• _TASK DESCRIPTION_
Where a line of the entries holds the string "Mutant", copy that line.

====== INPUT MATERIAL

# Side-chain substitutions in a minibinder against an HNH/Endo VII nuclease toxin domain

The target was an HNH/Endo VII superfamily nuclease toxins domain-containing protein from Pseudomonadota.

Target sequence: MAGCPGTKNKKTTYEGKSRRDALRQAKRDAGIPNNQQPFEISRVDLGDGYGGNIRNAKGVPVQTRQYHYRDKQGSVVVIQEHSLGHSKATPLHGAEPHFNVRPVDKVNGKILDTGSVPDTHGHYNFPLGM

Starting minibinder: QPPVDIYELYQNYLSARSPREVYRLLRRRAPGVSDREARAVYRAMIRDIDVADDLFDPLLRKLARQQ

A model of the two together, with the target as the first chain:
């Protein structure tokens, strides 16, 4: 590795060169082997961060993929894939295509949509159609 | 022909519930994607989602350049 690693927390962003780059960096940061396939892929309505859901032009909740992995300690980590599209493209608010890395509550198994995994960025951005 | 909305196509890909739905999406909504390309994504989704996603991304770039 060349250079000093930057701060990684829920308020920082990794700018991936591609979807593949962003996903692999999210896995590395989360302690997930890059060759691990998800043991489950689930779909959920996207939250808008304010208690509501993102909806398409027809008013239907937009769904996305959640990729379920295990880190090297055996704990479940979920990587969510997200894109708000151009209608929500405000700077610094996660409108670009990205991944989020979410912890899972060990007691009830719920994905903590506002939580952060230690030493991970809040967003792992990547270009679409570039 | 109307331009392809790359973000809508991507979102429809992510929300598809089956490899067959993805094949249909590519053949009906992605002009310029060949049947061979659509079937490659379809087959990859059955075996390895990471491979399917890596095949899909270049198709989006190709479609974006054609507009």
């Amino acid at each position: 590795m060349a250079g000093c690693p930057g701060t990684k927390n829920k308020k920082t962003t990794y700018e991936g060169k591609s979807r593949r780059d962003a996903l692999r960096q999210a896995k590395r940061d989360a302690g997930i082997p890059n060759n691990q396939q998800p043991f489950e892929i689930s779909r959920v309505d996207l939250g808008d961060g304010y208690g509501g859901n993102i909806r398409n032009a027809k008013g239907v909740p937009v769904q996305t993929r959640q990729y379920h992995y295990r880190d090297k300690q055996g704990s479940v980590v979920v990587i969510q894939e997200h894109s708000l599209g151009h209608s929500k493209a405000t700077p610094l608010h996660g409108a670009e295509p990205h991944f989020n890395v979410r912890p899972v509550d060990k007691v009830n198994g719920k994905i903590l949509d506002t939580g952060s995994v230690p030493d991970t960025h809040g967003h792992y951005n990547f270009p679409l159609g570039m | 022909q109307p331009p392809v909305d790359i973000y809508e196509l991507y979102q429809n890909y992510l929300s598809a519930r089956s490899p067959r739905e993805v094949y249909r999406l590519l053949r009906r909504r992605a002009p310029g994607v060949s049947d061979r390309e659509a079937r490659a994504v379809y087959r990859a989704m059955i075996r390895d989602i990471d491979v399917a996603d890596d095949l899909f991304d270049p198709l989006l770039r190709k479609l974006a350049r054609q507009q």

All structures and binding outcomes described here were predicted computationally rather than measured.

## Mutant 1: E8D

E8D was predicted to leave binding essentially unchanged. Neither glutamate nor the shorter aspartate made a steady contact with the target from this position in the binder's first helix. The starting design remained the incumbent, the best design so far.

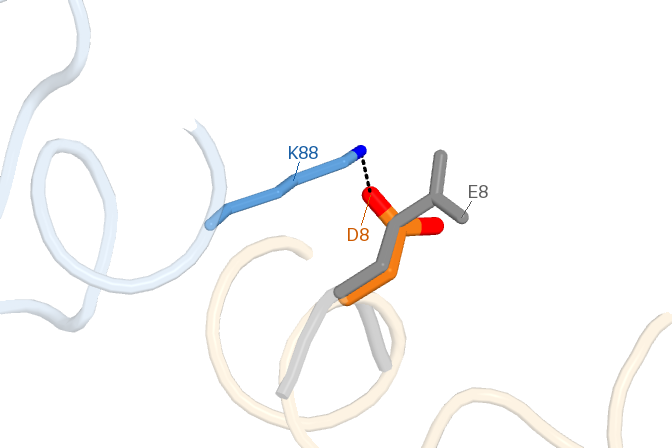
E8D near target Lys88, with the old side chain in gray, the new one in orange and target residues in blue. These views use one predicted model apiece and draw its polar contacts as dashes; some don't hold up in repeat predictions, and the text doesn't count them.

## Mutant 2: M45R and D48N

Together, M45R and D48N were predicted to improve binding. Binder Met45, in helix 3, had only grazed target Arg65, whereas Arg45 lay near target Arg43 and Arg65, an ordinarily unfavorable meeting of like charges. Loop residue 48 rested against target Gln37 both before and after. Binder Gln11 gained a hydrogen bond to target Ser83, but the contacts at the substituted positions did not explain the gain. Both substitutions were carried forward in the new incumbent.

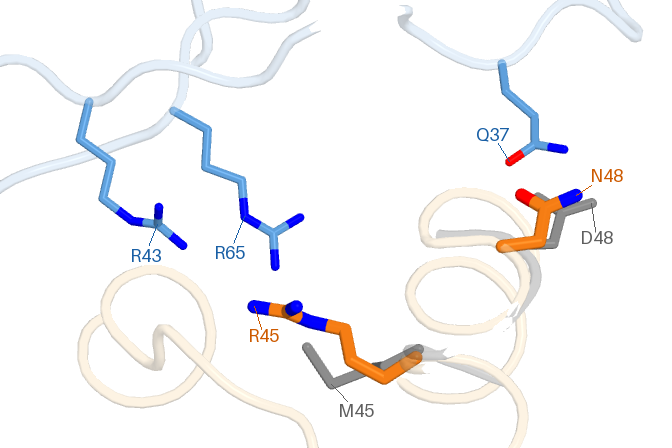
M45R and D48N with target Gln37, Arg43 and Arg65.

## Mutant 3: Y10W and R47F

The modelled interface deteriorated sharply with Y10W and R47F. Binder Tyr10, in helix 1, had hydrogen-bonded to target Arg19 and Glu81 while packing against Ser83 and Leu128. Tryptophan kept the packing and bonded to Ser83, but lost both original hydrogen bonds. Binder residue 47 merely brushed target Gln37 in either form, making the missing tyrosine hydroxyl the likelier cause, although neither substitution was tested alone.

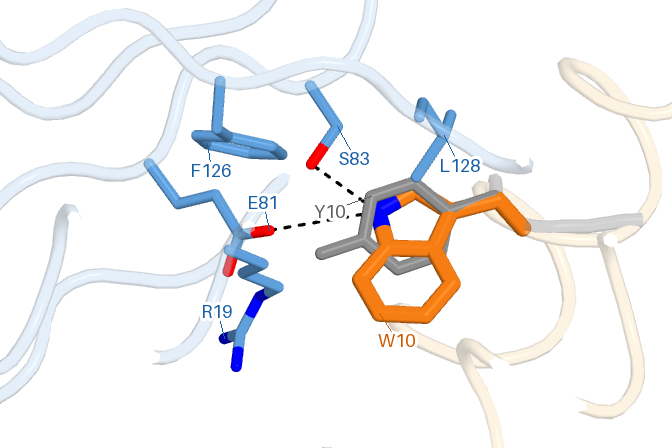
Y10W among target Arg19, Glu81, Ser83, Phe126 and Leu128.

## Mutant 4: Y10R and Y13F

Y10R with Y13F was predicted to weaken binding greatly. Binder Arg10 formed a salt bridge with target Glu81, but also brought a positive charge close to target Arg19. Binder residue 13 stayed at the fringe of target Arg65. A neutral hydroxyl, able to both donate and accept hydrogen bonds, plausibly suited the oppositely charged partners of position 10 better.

============

• _ANSWER SECTION_
## Mutant 1: E8D
## Mutant 2: M45R and D48N
## Mutant 3: Y10W and R47F
## Mutant 4: Y10R and Y13F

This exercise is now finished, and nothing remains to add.